[[ TASK DATA open ]]
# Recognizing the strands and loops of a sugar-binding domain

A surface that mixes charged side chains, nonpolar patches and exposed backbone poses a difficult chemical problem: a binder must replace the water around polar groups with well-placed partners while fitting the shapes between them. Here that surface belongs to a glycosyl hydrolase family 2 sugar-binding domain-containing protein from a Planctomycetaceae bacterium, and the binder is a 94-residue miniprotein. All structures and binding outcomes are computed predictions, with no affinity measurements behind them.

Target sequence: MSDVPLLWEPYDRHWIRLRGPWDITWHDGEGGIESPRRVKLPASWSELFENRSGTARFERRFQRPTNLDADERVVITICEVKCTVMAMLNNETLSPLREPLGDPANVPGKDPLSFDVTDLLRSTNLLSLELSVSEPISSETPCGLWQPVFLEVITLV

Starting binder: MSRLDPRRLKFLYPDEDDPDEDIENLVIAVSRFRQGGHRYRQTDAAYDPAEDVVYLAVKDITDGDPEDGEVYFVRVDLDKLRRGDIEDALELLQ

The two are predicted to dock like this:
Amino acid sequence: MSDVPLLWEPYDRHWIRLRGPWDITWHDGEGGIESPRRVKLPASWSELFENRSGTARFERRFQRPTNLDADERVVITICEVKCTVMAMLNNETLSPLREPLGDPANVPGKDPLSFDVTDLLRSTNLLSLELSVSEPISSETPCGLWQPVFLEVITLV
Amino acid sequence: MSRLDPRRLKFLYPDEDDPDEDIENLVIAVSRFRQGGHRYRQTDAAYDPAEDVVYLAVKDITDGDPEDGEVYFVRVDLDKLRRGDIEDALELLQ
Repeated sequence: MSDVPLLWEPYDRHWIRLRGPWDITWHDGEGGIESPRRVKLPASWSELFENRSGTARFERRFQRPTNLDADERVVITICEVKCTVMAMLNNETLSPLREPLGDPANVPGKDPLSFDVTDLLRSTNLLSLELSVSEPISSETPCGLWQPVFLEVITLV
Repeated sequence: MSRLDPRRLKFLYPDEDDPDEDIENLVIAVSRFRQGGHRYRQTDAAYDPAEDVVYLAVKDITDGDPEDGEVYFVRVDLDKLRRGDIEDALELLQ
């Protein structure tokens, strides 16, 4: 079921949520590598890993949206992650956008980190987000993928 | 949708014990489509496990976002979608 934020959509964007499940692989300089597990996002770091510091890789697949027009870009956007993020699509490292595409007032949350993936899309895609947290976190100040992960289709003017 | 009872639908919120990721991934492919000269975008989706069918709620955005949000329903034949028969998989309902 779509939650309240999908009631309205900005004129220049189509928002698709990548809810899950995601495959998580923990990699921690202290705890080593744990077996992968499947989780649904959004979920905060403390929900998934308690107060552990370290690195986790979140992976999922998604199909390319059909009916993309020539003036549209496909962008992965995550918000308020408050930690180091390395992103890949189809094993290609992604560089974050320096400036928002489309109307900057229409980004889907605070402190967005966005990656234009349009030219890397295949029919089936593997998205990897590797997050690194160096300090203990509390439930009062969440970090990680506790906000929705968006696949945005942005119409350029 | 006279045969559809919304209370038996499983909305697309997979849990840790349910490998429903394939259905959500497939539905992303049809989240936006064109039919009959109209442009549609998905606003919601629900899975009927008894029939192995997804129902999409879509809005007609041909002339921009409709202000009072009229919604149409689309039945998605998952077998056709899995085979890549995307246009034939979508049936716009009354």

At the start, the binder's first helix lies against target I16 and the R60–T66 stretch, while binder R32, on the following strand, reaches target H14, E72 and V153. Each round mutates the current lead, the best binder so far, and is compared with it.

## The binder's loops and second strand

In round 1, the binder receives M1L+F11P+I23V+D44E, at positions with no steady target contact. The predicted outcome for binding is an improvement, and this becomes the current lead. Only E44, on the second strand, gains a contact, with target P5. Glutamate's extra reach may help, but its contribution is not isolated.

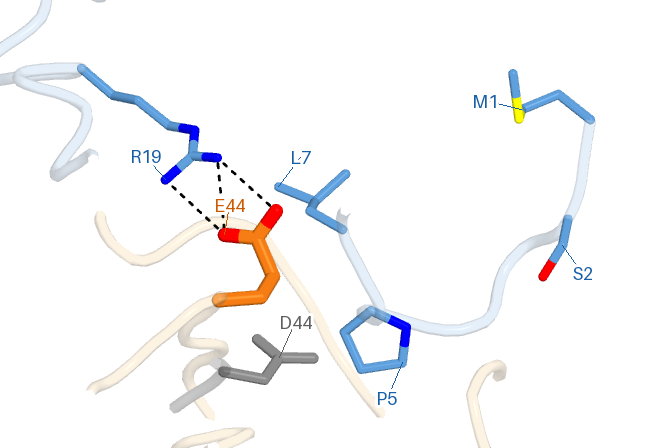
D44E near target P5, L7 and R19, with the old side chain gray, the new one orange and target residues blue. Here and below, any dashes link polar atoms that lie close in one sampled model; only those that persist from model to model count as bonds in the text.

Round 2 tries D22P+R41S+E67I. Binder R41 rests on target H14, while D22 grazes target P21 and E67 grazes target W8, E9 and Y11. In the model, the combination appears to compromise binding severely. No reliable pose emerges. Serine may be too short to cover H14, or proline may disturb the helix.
[[ TASK DATA closed ]]
[[ TASK DATA open ]]
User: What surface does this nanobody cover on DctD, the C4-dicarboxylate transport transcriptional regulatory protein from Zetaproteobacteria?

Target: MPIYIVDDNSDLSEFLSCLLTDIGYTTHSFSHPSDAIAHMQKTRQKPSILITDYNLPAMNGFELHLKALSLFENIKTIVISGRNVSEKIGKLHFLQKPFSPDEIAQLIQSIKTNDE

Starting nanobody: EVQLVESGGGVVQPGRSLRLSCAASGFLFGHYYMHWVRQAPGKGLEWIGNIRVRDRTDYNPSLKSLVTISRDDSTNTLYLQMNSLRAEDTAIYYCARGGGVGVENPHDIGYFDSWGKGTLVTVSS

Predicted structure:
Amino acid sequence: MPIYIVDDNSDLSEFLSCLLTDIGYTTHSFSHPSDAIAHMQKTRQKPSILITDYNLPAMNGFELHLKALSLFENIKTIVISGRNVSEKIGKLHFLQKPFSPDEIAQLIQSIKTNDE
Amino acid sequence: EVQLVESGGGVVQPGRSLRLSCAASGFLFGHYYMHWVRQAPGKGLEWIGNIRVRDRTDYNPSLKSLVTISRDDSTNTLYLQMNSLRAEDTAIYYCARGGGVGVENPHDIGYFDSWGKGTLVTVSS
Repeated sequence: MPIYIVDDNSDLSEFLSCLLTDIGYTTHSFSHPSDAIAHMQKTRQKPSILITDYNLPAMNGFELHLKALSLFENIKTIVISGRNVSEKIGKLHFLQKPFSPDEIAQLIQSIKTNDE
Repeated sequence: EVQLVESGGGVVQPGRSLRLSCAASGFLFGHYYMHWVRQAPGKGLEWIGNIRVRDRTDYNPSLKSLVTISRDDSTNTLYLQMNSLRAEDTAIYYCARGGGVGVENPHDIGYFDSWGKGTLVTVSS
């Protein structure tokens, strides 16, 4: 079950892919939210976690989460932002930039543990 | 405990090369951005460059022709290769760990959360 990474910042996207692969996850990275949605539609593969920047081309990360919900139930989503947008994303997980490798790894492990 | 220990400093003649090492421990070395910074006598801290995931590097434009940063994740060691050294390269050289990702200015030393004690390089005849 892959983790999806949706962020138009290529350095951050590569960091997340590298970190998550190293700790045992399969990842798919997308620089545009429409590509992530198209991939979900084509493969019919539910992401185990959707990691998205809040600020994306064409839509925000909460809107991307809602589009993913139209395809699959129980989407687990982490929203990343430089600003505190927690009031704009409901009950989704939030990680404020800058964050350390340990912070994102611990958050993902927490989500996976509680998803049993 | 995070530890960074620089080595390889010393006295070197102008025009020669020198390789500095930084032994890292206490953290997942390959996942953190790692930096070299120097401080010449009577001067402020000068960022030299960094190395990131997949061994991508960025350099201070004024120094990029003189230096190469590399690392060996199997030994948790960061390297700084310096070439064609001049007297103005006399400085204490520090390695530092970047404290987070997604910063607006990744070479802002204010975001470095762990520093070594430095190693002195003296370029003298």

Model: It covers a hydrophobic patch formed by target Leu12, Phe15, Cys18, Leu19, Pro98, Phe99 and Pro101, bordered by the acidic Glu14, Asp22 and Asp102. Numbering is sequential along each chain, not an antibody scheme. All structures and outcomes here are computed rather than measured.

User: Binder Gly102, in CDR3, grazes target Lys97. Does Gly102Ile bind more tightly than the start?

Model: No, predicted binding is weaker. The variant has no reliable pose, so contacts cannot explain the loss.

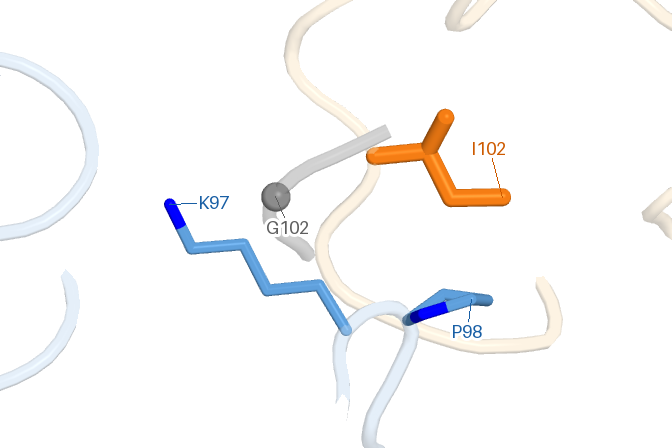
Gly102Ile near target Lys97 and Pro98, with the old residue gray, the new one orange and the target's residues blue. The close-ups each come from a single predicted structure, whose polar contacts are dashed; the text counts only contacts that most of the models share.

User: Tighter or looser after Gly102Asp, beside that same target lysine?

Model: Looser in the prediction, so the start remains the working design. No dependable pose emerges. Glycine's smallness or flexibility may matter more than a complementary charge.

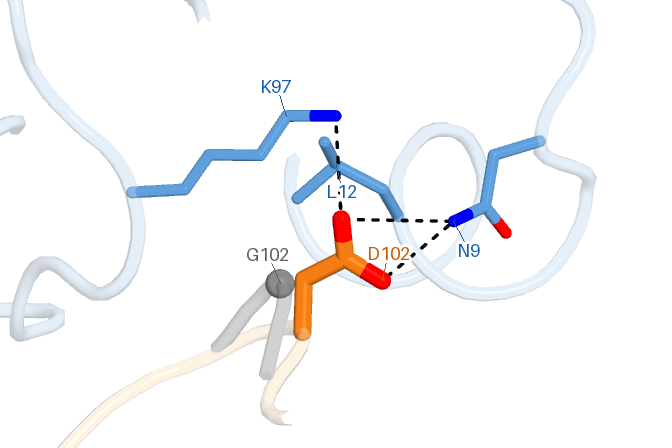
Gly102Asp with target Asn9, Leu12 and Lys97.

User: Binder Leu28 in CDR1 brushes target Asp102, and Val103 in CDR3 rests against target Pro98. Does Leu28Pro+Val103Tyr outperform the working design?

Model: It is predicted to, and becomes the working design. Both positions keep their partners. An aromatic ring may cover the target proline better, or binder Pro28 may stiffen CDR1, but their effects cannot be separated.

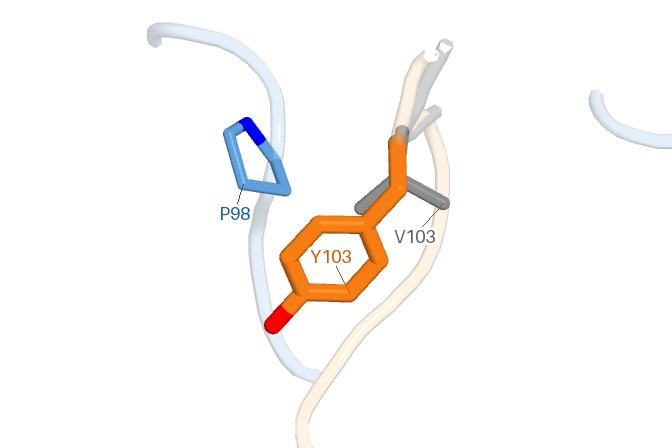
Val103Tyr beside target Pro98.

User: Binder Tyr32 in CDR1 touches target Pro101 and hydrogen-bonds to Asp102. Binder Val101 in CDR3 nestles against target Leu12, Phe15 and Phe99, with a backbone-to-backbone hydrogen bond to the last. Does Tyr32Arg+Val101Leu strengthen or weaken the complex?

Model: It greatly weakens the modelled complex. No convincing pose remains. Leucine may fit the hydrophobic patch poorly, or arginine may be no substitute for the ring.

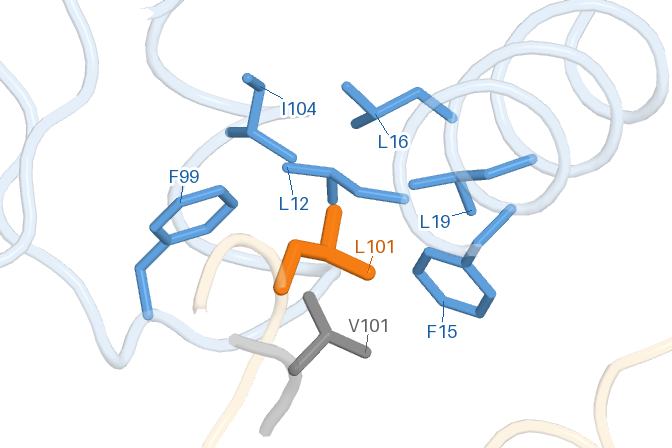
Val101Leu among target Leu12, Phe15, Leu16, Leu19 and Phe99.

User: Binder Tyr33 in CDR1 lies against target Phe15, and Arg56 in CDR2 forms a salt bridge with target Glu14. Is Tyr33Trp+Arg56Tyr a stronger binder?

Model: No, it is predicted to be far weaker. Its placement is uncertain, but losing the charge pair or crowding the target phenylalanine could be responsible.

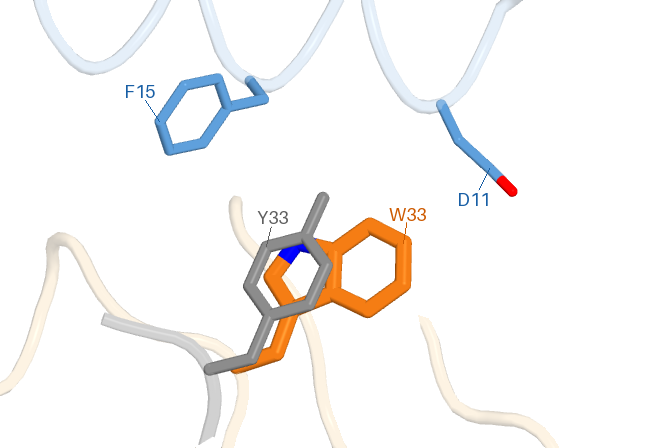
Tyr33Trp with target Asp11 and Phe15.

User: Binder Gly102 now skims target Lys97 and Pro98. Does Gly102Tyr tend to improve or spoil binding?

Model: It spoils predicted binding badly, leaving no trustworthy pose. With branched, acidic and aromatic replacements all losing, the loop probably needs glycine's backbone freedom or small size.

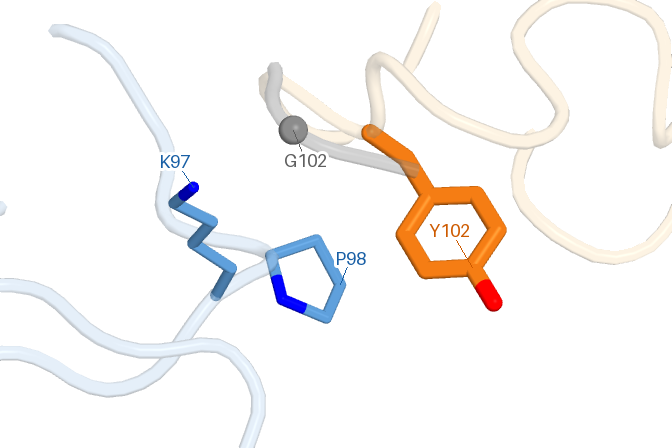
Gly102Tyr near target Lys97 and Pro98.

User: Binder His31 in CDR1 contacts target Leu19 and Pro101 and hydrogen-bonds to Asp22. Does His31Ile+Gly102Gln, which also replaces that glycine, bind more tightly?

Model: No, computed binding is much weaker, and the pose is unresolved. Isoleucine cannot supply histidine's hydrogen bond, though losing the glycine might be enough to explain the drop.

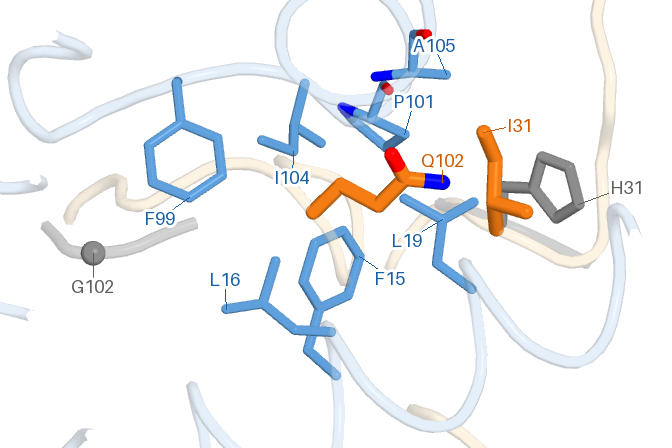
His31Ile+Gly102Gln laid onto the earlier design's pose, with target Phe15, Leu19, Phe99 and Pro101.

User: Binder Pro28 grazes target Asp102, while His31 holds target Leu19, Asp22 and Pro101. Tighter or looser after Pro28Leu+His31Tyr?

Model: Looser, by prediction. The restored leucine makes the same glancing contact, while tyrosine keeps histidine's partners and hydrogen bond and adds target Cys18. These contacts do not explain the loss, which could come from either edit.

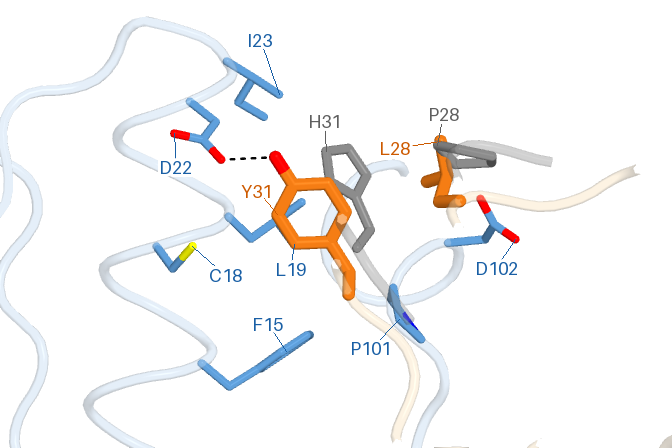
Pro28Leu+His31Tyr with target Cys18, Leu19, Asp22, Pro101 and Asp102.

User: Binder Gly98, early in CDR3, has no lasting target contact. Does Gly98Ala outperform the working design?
[[ TASK DATA closed ]]
[[ TASK DATA open ]]
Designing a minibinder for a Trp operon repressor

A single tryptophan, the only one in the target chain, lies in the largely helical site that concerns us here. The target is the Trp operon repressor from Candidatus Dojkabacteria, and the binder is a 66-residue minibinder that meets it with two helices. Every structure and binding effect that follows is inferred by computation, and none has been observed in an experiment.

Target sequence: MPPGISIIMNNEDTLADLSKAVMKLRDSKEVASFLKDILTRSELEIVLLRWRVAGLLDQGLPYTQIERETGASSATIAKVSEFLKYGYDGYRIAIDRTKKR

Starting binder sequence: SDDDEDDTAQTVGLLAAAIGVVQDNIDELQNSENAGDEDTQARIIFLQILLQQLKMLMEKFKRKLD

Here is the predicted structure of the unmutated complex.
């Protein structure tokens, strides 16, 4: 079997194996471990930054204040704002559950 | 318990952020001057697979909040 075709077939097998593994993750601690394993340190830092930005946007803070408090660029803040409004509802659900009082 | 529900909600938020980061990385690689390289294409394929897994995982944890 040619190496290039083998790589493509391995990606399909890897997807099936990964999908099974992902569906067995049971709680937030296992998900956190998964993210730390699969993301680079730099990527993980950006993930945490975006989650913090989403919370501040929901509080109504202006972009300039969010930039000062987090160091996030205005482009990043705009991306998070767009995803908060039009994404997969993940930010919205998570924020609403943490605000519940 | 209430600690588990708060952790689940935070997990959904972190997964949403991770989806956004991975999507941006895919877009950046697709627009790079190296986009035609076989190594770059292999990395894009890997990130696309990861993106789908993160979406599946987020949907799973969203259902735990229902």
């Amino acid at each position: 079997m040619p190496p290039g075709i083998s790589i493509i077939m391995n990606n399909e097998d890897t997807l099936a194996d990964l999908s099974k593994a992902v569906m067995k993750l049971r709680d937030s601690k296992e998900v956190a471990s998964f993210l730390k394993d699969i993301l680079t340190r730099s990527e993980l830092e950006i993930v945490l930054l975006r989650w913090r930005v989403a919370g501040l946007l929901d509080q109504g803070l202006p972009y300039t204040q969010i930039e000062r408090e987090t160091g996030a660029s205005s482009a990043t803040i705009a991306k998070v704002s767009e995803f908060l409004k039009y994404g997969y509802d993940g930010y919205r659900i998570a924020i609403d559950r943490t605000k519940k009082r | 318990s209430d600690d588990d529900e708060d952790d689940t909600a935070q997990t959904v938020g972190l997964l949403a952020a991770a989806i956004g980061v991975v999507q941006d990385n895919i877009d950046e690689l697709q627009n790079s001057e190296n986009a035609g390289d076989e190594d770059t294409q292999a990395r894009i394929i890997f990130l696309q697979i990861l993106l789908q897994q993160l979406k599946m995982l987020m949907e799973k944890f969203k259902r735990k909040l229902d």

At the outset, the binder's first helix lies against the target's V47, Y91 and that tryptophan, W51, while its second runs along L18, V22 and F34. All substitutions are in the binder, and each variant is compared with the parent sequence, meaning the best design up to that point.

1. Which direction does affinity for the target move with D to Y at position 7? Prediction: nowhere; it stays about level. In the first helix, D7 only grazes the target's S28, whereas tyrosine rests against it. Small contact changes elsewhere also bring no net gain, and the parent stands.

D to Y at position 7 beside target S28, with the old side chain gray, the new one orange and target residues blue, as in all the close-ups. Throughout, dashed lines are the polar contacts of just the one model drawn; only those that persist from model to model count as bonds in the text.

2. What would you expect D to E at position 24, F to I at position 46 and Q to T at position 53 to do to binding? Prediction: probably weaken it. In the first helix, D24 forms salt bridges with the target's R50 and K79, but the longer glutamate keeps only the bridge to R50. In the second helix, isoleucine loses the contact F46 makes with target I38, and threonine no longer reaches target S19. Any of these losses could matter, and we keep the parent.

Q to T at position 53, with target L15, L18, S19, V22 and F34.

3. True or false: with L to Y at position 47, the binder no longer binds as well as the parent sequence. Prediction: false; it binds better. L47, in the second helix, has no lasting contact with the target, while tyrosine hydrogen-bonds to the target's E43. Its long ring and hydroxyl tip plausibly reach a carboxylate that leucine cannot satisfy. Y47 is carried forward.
[[ TASK DATA closed ]]
WHAT THE EXERCISE ASKS: Check each line of the entries for the word "same". State how many lines hold it, and write nothing else.

SOLUTION TO THIS EXERCISE: 2